### EXCERPTED DATA
"""
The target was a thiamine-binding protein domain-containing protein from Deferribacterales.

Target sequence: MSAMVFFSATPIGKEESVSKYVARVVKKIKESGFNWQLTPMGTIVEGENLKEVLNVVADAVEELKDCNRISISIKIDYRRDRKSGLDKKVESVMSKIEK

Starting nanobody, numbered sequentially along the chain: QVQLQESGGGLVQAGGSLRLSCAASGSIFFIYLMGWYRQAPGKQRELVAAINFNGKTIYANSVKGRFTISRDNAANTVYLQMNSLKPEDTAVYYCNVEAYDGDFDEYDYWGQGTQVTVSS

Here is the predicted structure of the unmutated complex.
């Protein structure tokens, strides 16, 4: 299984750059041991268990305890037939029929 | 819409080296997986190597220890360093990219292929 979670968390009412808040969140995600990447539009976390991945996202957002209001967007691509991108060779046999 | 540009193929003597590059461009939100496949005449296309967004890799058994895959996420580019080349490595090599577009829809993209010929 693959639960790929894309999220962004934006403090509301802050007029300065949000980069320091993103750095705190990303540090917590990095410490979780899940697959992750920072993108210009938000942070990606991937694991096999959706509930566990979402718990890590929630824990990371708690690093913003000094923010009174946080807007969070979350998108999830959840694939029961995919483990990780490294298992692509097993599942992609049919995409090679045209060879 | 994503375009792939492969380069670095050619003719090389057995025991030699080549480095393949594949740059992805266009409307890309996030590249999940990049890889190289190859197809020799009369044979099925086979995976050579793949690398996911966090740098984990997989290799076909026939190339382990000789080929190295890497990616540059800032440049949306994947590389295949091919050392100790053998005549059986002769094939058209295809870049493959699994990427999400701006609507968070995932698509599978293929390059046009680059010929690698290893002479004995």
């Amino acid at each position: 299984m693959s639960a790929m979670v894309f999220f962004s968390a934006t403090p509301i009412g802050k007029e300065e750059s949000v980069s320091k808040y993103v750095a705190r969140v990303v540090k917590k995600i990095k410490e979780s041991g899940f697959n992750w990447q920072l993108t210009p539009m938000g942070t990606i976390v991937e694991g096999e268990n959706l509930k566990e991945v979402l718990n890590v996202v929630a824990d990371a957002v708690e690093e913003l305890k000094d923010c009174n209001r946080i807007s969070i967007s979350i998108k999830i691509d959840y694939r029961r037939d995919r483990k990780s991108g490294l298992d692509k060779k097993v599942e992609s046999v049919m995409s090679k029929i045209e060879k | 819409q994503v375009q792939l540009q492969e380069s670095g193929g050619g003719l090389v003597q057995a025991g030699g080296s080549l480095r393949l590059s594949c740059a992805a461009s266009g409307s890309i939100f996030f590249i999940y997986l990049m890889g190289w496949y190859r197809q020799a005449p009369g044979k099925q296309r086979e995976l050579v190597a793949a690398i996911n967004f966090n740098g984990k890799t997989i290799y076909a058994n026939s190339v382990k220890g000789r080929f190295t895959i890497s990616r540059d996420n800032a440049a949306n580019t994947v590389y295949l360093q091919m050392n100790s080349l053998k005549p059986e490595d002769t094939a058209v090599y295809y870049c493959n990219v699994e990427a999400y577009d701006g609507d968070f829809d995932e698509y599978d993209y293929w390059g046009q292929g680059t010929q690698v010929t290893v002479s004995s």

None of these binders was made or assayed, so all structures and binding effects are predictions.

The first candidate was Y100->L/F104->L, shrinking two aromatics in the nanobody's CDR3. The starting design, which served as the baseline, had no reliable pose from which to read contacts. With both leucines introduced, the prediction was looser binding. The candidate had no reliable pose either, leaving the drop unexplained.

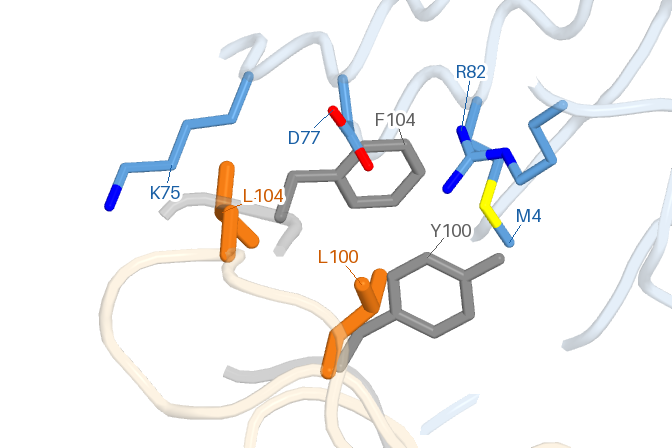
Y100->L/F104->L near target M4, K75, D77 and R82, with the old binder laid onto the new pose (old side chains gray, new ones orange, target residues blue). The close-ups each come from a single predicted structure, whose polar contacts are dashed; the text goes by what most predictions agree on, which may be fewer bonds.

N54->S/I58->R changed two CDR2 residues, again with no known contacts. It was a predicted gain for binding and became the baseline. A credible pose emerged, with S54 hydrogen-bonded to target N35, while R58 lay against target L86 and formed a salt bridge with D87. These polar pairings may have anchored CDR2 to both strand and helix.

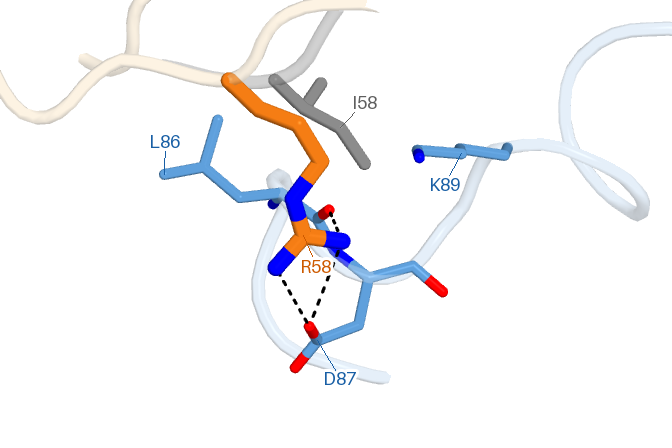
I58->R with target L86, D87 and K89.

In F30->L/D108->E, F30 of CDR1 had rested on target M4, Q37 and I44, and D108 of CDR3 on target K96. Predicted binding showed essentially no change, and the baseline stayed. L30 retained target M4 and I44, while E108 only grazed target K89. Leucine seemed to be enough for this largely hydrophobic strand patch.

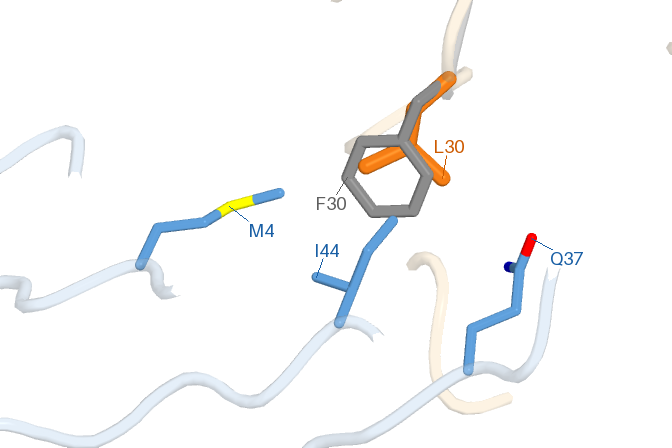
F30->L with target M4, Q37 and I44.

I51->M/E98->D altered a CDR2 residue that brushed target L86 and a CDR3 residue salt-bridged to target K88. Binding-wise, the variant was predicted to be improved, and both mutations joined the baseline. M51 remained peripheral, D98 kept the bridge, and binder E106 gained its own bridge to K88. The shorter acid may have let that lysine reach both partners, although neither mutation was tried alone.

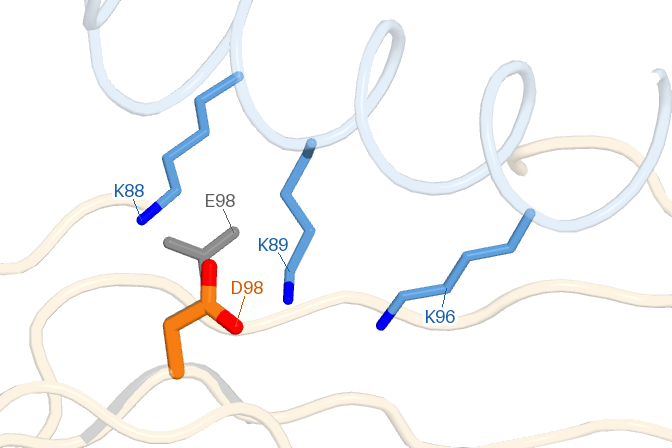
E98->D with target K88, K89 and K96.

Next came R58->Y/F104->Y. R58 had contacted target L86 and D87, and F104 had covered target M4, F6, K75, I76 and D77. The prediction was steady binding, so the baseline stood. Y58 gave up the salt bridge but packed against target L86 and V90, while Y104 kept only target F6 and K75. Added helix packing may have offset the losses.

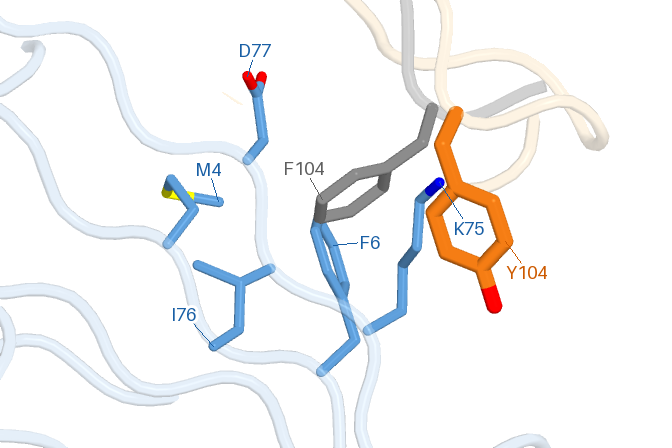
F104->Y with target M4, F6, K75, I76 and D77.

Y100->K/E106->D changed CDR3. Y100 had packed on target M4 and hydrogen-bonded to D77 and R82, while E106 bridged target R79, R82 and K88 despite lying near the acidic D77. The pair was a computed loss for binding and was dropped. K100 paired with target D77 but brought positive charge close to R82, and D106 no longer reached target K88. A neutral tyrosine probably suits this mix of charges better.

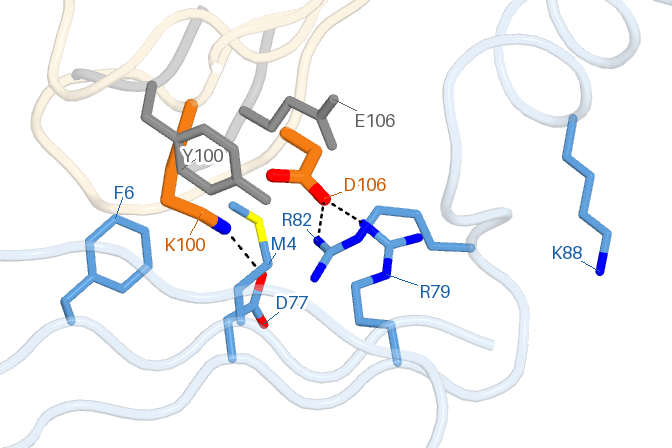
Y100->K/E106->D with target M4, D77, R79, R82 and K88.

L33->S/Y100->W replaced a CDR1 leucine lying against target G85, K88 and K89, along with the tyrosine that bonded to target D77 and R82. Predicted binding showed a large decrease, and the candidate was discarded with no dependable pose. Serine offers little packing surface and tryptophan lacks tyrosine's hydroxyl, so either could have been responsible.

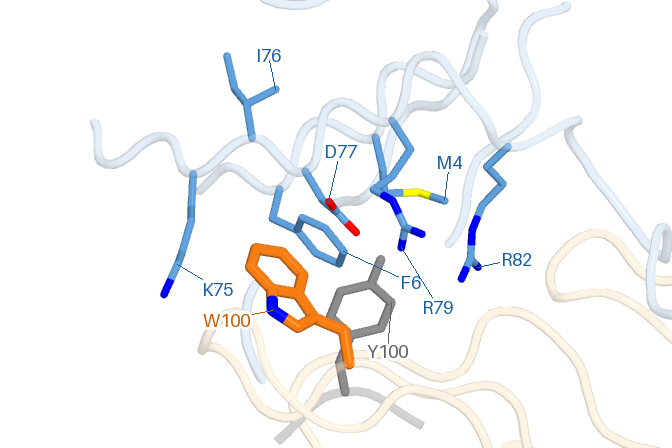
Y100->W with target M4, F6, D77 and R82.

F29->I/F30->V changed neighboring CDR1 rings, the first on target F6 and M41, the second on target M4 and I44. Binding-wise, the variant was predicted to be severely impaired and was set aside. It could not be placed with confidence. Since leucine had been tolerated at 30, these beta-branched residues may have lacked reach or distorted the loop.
"""
### EXERCISE INSTRUCTIONS
Write back word for word every line in the entries above from the one with "N54->S/I58->R changed two" to the one with "I58->R with target L86, D87 and K89.", ends included, and none of the pictures.

### SOLUTION TO THE PROBLEM
N54->S/I58->R changed two CDR2 residues, again with no known contacts. It was a predicted gain for binding and became the baseline. A credible pose emerged, with S54 hydrogen-bonded to target N35, while R58 lay against target L86 and formed a salt bridge with D87. These polar pairings may have anchored CDR2 to both strand and helix.

I58->R with target L86, D87 and K89.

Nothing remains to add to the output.